Alas, most of these Liberals can hide behind the resistance of the Nationals, pretending that they would like to do more but can't because decisive action is opposed by their stablemates and would threaten the Coalition and the fate of a minority government. Or pretending, against all the evidence, that what has been done, or is proposed to be done, amounts to effective action, a worthy Australian contribution and one which will make a difference.
For Scott Morrison, it appears to be only a political problem. He has never subscribed to the rhetoric, and does not use it even when he is pretending to be doing something. He has never formally disputed the science, or the need to do something, but has always resisted any idea that Australia ought to take a lead, or even that it ought to be proactive in devising a new high-tech economy which takes advantage of renewable and sustainable energy to build a new and smarter economy. He consciously eschewed the opportunity, when splashing billions of pandemic cash about last year, to invest in a new energy economy - instead lending himself, and the cabinet, to a paid lobby of gas producers whose entirely disinterested advice was to give them extra billions. A man who thinks in empty and meaningless slogans has coined a new one about change coming from technology rather than taxes, as though we must sit around until a scientist with a patent arrives.

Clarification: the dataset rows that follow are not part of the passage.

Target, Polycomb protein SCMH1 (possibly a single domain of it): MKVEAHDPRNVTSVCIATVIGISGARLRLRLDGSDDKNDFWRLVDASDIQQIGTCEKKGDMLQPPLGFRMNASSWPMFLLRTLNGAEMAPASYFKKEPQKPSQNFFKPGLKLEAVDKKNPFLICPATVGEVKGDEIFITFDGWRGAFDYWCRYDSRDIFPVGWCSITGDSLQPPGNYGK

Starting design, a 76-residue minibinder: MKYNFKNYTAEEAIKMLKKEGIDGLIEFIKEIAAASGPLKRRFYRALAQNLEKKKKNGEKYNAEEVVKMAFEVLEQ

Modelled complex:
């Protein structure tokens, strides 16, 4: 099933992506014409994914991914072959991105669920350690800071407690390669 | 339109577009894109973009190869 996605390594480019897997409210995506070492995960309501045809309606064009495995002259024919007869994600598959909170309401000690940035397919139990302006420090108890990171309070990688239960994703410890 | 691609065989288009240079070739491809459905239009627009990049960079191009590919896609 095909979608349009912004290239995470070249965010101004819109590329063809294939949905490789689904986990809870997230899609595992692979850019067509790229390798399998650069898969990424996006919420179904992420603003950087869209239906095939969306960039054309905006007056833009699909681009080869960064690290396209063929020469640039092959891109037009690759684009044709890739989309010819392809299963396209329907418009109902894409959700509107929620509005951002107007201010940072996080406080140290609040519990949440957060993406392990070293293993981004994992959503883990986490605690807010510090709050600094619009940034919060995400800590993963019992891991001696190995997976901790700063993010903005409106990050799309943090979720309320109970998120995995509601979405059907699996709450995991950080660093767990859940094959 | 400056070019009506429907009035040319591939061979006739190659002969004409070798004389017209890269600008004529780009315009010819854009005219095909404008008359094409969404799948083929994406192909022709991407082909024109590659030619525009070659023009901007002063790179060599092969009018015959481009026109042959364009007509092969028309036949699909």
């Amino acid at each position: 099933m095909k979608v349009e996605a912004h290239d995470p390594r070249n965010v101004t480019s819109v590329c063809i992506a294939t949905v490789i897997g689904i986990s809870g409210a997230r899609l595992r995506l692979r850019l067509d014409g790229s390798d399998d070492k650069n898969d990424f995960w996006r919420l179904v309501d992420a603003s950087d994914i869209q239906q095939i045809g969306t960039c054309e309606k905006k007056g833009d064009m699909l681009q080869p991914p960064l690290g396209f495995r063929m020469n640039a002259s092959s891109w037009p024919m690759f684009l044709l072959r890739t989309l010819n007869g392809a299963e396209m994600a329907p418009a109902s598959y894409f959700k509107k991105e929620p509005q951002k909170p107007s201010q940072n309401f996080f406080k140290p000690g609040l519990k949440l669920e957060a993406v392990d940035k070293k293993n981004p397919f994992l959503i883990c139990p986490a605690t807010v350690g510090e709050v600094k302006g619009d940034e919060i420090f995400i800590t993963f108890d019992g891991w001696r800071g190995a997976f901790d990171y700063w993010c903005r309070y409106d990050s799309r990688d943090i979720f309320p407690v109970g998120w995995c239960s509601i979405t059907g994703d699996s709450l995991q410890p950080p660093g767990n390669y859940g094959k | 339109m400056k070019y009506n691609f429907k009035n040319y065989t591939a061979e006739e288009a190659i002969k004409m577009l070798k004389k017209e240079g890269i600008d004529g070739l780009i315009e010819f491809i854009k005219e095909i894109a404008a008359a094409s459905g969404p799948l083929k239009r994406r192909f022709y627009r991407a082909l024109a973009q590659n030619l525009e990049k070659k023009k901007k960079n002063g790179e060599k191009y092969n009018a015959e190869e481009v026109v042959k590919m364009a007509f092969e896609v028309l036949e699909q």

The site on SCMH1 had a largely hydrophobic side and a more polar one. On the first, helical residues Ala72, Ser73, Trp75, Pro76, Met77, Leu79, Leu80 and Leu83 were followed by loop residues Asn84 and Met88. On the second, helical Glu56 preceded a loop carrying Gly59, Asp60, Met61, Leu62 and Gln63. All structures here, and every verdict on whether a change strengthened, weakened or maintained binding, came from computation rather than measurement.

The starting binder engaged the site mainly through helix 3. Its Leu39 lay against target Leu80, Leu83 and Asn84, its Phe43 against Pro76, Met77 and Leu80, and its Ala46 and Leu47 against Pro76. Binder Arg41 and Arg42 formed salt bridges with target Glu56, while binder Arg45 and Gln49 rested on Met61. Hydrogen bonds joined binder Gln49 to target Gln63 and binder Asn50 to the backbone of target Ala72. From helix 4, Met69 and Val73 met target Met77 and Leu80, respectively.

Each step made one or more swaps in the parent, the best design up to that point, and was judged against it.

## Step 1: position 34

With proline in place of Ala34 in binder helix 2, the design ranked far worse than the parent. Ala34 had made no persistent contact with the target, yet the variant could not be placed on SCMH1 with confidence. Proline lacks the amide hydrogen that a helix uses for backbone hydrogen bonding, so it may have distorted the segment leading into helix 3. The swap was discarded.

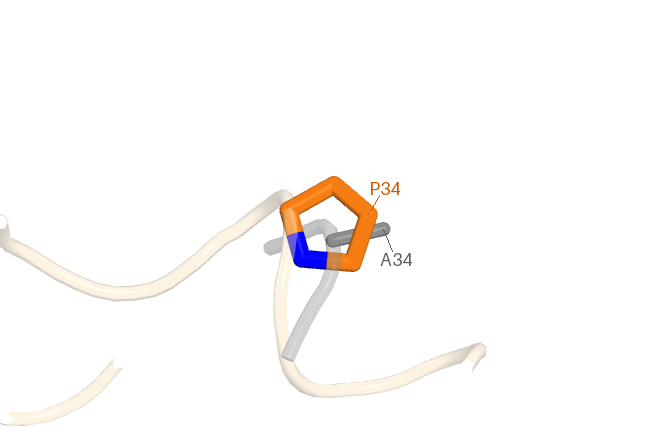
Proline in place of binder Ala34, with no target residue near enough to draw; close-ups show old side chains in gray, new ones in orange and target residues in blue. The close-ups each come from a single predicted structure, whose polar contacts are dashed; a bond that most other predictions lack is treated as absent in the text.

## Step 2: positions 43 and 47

It is all of a one with the fact, as well as the impression, of a government entirely in the doldrums over the pandemic, seemingly unable to get fresh wind, a break or a bit of luck. A government barely going through the motions of defending itself, or reforming itself, over the corrupt way in which it has been misappropriating money, with a Prime Minister content to make himself look silly with misleading circular arguments about rorting being OK because the minister thought it was. The question the government ought to be asking itself is how much longer it can stagger on in this way, and whether anything on the horizon - such as the expectation of supplies of fresh vaccines - promises a new energy in the ministry, a purpose in government, a reason for being there.
At its core is a question of leadership and fitness for office. The public, and the Liberal Party, have long tolerated a National Party focused on redistributing as much of the spoils of government to its own as possible. But the Liberals, and their leaders, were supposed to be above that. To be in office for an articulated purpose. To be accountable and transparent. To prefer the national interest to its own. To be focused especially on public safety and the public interest - which is what is threatened by climate change.
Scott Morrison is not doing that. He does not hold the hose, it's not a race, and he's not leading on climate change. Nor are the Liberals. Indeed Morrison gives every appearance of relishing the way in which the straight bat and the mangled sentences of the Deputy Prime Minister require the lowest common denominator. His colleagues ought to be tearing his, or their own, hair out. Down the track they will not be able to explain their inaction, and their subservience to his judgment, as a mere matter of preferring loyalty ahead of duty.